Find Her (Detective D.D. Warren #8)

D.D. paused midstep. “Someplace near Tonic?” Devon Goulding’s bar.

“Yes. At Hashtag. Just up the street. How much do you want to bet, after hours, Goulding was known to hang out there as well?”

“Oh, you’re not getting money out of me that easily. You got detectives visiting the place and flashing photos?”

“As we speak.”

“Which would connect Devon Goulding with Kristy Kilker, who hasn’t been seen or heard from in . . .”

“Mom hasn’t gotten a call since June.”

D.D. resumed climbing. “That’s like five months ago. She really thought her daughter was still hanging out in Italy?”
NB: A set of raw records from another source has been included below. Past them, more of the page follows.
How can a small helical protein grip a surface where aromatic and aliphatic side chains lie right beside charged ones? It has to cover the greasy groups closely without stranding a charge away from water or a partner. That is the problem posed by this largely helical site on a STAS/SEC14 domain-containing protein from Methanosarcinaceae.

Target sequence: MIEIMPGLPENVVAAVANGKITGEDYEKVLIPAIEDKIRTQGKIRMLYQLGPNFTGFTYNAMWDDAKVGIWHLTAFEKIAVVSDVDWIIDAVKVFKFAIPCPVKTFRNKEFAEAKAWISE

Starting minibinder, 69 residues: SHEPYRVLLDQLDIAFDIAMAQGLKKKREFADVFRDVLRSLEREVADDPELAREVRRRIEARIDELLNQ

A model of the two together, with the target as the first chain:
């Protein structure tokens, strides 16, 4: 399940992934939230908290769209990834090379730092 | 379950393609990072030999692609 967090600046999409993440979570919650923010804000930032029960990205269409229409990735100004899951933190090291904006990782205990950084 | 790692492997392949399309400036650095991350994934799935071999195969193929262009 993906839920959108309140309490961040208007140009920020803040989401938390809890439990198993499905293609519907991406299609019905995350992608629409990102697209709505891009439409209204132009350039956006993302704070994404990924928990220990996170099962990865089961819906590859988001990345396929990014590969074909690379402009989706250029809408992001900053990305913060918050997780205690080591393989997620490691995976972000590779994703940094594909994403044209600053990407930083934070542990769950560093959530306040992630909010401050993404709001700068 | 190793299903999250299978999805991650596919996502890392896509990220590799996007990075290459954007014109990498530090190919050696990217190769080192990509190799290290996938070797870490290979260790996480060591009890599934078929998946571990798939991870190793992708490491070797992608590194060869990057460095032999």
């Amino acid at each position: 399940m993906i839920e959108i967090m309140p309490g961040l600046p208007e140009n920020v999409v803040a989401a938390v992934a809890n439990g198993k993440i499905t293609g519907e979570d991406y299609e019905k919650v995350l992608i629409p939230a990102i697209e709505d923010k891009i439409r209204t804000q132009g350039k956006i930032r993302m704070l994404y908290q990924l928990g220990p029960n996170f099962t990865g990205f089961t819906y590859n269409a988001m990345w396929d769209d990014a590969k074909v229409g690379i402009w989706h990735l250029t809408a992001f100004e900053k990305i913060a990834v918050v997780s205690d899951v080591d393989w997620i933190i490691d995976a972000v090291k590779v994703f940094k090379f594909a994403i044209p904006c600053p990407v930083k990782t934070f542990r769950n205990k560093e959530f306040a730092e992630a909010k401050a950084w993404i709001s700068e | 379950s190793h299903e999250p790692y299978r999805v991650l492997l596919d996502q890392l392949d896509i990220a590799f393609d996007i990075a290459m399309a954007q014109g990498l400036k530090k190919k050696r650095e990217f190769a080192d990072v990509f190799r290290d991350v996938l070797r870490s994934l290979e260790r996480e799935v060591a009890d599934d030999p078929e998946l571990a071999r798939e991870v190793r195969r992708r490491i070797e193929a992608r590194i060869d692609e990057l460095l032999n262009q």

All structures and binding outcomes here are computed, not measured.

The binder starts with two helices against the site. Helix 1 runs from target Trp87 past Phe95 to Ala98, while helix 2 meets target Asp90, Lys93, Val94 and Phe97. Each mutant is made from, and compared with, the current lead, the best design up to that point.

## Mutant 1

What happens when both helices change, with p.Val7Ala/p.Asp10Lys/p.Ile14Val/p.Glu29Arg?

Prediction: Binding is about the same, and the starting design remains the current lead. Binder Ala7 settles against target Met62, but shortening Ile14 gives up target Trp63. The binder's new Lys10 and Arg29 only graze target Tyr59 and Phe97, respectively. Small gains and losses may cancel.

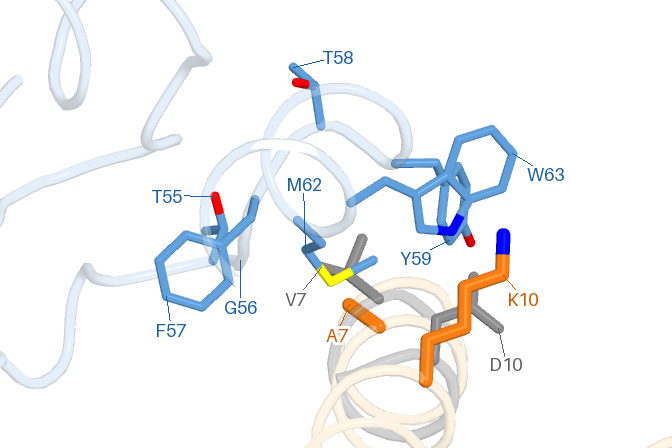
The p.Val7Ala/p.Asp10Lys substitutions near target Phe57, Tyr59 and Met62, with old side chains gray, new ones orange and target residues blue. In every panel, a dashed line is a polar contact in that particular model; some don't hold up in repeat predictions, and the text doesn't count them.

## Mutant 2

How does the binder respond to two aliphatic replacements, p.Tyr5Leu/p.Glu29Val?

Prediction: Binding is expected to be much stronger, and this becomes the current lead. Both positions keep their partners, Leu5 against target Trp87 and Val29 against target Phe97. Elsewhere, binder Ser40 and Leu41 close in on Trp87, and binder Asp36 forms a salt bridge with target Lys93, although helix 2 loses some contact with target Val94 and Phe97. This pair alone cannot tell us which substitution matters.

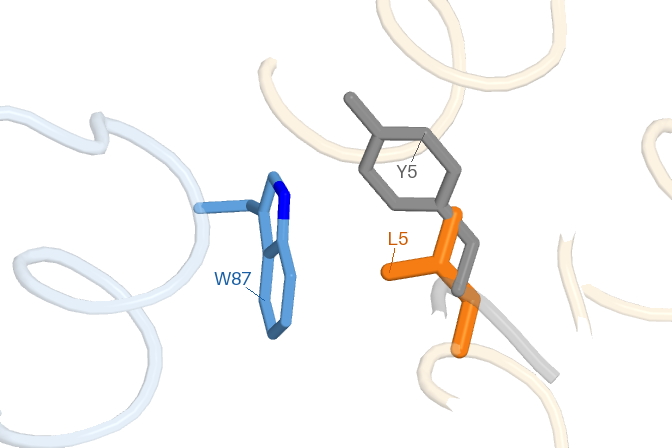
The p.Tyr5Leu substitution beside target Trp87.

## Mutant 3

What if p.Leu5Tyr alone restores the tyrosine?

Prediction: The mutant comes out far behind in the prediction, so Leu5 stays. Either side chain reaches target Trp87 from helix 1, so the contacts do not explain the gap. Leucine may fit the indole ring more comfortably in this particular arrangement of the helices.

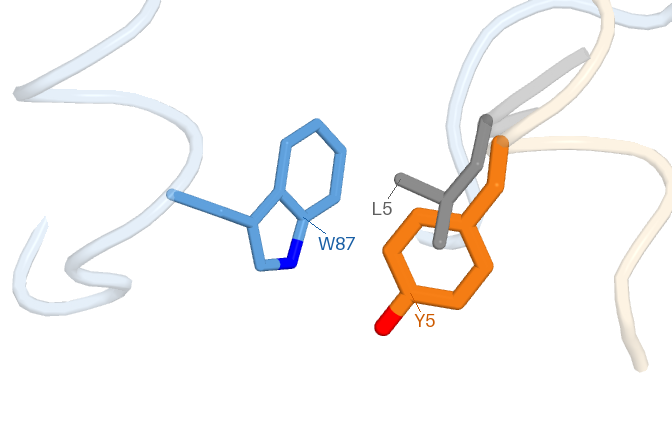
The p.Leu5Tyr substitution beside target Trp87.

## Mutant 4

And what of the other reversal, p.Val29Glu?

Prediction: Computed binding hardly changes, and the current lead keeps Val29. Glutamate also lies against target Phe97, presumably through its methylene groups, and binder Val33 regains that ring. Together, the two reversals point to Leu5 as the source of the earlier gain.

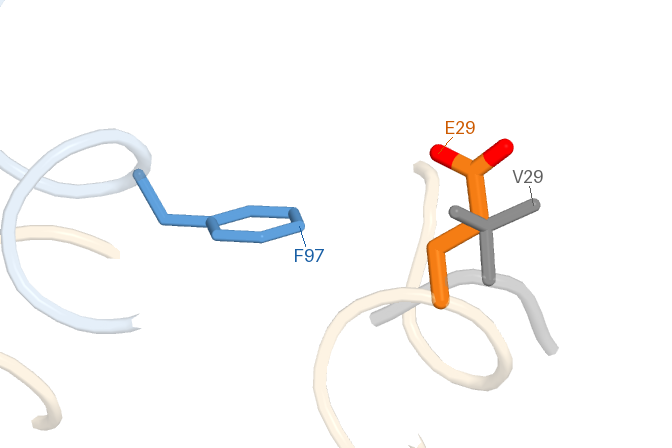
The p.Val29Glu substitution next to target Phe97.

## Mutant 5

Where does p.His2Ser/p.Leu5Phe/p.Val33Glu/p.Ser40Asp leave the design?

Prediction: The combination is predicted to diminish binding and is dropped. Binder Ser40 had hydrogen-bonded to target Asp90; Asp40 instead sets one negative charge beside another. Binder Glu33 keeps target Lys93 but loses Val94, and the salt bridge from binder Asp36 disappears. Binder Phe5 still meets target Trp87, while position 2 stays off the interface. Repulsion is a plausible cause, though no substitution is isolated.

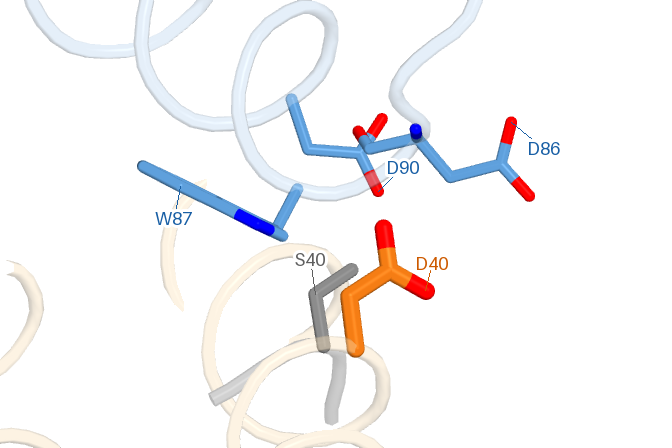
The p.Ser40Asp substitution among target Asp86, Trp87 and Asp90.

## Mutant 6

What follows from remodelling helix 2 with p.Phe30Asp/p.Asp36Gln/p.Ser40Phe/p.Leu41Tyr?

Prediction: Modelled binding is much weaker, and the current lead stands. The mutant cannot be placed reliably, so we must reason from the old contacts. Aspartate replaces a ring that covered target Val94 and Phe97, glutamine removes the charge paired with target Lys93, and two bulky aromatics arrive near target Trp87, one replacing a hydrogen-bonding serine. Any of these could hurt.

“Kristy had planned to travel around on her own, after the program ended in September. The whole ‘me, my backpack, and various youth hostels’ experience. Which, by definition, would mean she wouldn’t have much money left for international calls and apparently the mom herself doesn’t care for e-mail.”

“So we have Natalie Draga, who left home a year ago, and Kristy Kilker, who’s been MIA for at least five months. Now, we know Natalie Draga actually worked at Tonic. Carol have any luck talking to the manager?”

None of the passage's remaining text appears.